NVIDIA’s CUDA Parallel Programming Model
Application developers can take advantage of the parallel GPU architecture’s performance by using NVIDIA’s “CUDA” parallel programming model. This model is supported by all NVIDIA GPUs, including GeForce, Quadro, and Tesla.
It allows developers to write parallel algorithms that can be executed on a GPU and combined with the rest of the application code running on the CPU.
NVIDIA’s Differentiable Interpolation-Based Renderer (DIB-R)
NVIDIA has introduced a rendering framework called the Differentiable Interpolation-based Renderer (DIB-R), which has the potential to improve different areas of 3D design and robotics.
DIB-R is capable of transforming 2D images into 3D models in seconds, by predicting the shape, color, texture, and lighting of an image. This is achieved by transforming the input from a 2D image into a map, which is then utilized to create a polygon sphere and generate a 3D model.
GPU Computing in 3D Printing
Daghan Cam, a former teaching fellow at the University College London’s Bartlett School of Architecture, utilized GPU computing to create a flawless 3D printed architecture.

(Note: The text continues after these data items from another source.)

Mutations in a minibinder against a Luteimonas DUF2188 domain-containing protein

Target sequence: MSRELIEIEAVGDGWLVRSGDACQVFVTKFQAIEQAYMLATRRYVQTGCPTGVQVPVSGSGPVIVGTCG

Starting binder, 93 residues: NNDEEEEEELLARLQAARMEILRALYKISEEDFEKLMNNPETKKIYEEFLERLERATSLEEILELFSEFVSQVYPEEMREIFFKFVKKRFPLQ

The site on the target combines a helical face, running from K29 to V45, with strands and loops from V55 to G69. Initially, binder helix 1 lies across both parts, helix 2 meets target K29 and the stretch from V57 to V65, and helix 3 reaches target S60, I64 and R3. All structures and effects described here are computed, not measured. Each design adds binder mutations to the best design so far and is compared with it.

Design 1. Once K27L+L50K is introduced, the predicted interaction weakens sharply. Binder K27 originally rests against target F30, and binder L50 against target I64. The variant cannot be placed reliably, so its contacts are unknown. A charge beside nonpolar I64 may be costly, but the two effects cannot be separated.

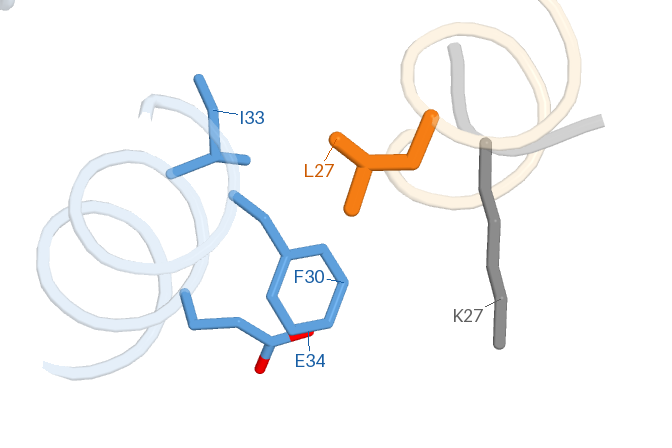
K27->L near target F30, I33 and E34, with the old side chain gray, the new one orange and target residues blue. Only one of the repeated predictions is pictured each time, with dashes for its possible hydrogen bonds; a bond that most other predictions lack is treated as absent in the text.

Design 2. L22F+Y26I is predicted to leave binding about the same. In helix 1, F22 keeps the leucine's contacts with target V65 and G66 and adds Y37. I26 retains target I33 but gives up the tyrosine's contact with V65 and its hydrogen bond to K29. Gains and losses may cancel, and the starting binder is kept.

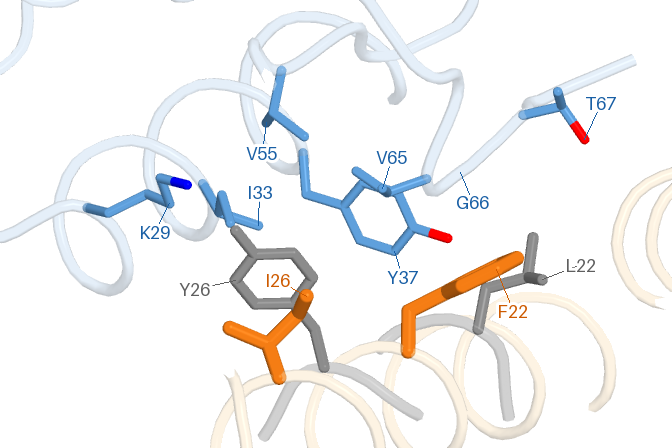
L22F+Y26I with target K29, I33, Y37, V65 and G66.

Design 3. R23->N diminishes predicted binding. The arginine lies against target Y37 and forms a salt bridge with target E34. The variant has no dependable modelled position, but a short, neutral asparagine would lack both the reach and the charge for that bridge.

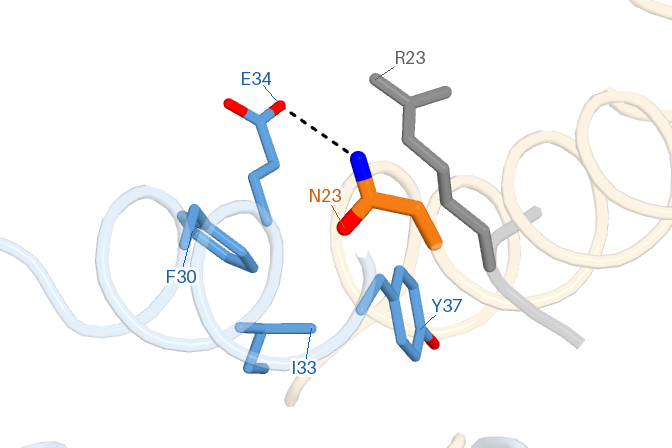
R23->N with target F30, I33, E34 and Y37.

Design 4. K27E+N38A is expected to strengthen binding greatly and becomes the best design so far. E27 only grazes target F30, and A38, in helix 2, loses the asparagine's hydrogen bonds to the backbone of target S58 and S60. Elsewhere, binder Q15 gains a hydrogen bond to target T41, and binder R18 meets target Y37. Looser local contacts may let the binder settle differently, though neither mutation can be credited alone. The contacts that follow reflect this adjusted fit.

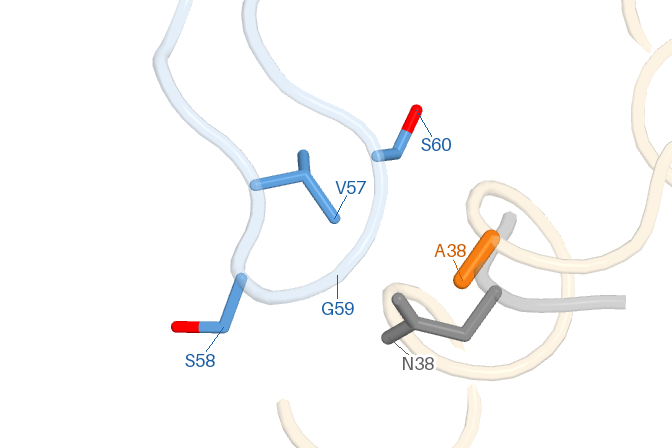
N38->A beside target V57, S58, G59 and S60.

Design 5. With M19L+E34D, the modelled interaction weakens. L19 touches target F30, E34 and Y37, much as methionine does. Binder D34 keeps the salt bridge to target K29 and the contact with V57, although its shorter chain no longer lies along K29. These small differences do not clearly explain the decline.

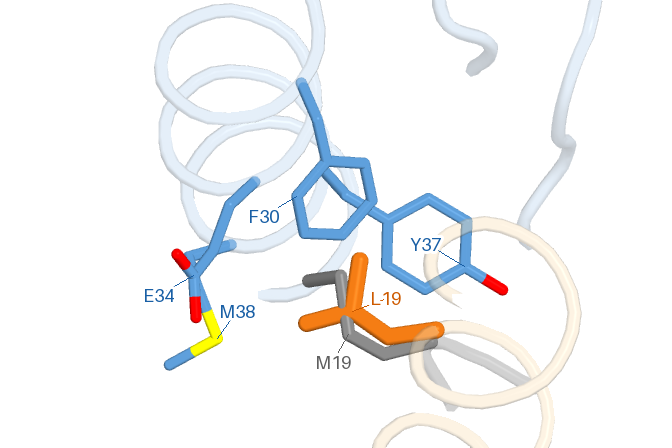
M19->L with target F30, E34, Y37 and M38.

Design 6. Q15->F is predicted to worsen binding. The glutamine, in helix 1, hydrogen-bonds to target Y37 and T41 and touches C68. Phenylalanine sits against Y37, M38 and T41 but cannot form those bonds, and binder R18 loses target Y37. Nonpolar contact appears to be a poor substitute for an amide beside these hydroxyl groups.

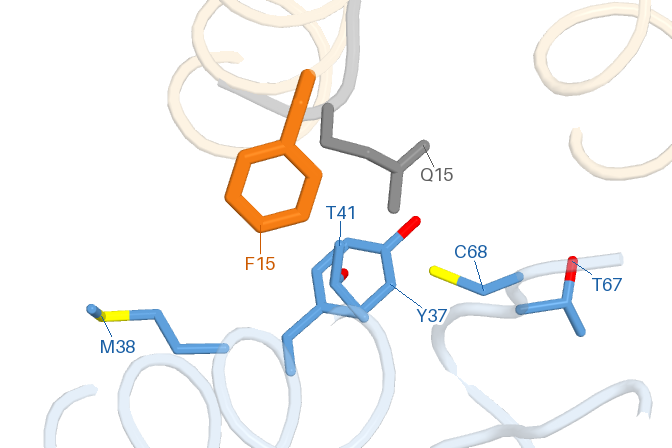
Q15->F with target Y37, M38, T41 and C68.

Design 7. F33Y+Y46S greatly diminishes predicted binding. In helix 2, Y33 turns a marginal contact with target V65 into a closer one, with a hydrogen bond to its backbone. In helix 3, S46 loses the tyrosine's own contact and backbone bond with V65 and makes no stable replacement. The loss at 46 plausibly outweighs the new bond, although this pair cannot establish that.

He used his expertise with the CUDA parallel programming model and NVIDIA GPUs to teach his robotic fabrication system to utilize algorithms to finish his abstractly designed structures.
Conclusion
In conclusion, NVIDIA’s Magic3D is a revolutionary technology that enables users to transform 2D images into 3D models with ease. The technology is based on the NVIDIA rendering framework known as DIB-R, which is a differentiable interpolation-based renderer.
With the ability to render 3D models in seconds, NVIDIA’s Magic3D technology is poised to be a game-changer in the world of 3D printing.